PROBLEM DESCRIPTION:
Taking each line of the material below in turn, count those containing the string "pose". Provide the number alone.

SUPPLIED RECORDS:
....

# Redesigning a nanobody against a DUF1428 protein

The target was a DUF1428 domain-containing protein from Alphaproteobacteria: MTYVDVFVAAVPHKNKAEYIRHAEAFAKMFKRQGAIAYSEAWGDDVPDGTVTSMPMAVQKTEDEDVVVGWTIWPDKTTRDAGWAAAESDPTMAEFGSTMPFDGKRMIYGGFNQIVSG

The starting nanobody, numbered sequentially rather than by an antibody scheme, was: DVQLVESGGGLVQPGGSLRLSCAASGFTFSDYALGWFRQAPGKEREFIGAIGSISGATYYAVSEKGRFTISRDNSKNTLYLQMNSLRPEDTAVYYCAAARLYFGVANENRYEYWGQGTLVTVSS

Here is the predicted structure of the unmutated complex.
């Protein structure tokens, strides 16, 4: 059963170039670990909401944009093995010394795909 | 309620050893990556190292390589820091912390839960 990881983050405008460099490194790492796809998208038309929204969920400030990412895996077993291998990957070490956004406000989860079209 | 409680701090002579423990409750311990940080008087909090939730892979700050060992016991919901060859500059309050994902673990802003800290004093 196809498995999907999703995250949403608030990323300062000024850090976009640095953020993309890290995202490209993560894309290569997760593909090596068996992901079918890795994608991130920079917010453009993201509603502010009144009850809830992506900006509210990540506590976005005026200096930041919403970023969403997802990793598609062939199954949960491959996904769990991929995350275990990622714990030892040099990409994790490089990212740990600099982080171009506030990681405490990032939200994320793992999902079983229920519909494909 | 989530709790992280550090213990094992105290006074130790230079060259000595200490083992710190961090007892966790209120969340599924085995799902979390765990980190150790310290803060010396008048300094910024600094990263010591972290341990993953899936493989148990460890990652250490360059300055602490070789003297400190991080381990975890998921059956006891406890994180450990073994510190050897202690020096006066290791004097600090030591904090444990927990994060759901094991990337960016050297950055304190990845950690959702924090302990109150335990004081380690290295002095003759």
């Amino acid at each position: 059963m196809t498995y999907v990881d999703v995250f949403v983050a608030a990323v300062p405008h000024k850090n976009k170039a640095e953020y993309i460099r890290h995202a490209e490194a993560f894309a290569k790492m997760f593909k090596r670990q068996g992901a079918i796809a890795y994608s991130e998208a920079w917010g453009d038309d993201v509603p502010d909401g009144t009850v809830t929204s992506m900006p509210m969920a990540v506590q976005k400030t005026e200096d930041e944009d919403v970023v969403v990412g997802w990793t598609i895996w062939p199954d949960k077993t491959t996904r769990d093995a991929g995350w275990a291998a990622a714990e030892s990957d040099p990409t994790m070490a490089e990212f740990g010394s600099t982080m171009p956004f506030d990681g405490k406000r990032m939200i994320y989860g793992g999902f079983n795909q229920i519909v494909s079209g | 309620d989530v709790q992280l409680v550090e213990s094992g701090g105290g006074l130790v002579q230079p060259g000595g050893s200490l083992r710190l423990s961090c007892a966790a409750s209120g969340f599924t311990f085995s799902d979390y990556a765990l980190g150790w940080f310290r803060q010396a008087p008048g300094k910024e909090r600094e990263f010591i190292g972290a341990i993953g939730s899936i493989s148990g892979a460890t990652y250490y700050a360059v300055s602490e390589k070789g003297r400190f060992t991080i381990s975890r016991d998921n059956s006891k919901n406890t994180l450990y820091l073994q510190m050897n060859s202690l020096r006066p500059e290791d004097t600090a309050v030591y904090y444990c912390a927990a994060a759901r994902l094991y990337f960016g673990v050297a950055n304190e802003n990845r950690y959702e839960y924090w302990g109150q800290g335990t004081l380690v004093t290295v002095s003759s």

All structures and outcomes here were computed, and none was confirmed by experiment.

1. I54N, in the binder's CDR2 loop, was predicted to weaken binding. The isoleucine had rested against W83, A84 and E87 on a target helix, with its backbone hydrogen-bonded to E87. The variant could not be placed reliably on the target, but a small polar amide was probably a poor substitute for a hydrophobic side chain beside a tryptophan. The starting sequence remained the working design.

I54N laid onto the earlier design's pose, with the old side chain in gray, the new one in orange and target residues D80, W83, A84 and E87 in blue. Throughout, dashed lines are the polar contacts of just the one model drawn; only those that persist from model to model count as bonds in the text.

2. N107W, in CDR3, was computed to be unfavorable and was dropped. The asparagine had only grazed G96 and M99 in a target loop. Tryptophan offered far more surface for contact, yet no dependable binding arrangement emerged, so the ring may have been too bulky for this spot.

....

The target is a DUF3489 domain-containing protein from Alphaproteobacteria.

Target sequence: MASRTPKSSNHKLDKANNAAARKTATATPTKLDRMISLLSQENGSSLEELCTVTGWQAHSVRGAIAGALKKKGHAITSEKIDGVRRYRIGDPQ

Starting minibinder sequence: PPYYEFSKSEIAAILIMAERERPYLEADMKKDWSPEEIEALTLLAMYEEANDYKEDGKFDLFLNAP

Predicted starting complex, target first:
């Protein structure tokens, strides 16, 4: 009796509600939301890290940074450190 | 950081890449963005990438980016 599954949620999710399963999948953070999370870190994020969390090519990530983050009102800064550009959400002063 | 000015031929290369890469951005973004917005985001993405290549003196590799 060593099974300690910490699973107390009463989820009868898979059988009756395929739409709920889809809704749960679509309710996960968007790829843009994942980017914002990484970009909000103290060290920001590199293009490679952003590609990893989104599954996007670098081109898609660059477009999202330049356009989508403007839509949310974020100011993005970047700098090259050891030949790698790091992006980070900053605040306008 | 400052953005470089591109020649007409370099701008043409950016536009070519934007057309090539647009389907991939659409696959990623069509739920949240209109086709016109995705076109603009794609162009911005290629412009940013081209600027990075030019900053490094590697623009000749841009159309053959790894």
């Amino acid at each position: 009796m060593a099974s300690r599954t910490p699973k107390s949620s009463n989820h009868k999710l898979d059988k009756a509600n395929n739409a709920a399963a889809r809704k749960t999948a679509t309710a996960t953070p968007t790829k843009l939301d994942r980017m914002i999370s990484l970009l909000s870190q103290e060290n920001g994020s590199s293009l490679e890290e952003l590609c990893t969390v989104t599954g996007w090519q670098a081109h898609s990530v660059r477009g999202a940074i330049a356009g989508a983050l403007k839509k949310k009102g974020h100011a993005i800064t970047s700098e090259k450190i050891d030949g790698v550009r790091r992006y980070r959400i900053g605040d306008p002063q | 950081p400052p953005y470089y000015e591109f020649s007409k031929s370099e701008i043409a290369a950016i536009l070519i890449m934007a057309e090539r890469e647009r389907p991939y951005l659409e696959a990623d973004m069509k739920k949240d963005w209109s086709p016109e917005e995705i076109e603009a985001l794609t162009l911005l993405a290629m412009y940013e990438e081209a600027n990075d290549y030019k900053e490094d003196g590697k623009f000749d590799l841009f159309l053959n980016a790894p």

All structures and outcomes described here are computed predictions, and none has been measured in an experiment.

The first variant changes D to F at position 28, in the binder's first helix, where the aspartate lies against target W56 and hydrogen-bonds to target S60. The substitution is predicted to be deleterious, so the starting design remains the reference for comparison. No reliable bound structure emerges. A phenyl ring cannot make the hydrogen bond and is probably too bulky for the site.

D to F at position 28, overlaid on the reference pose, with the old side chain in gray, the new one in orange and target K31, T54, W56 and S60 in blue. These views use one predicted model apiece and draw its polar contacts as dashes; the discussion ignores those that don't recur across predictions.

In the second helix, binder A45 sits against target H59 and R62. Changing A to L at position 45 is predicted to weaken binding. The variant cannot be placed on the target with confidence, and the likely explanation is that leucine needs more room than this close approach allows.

....

THE COMPLETED TASK:
2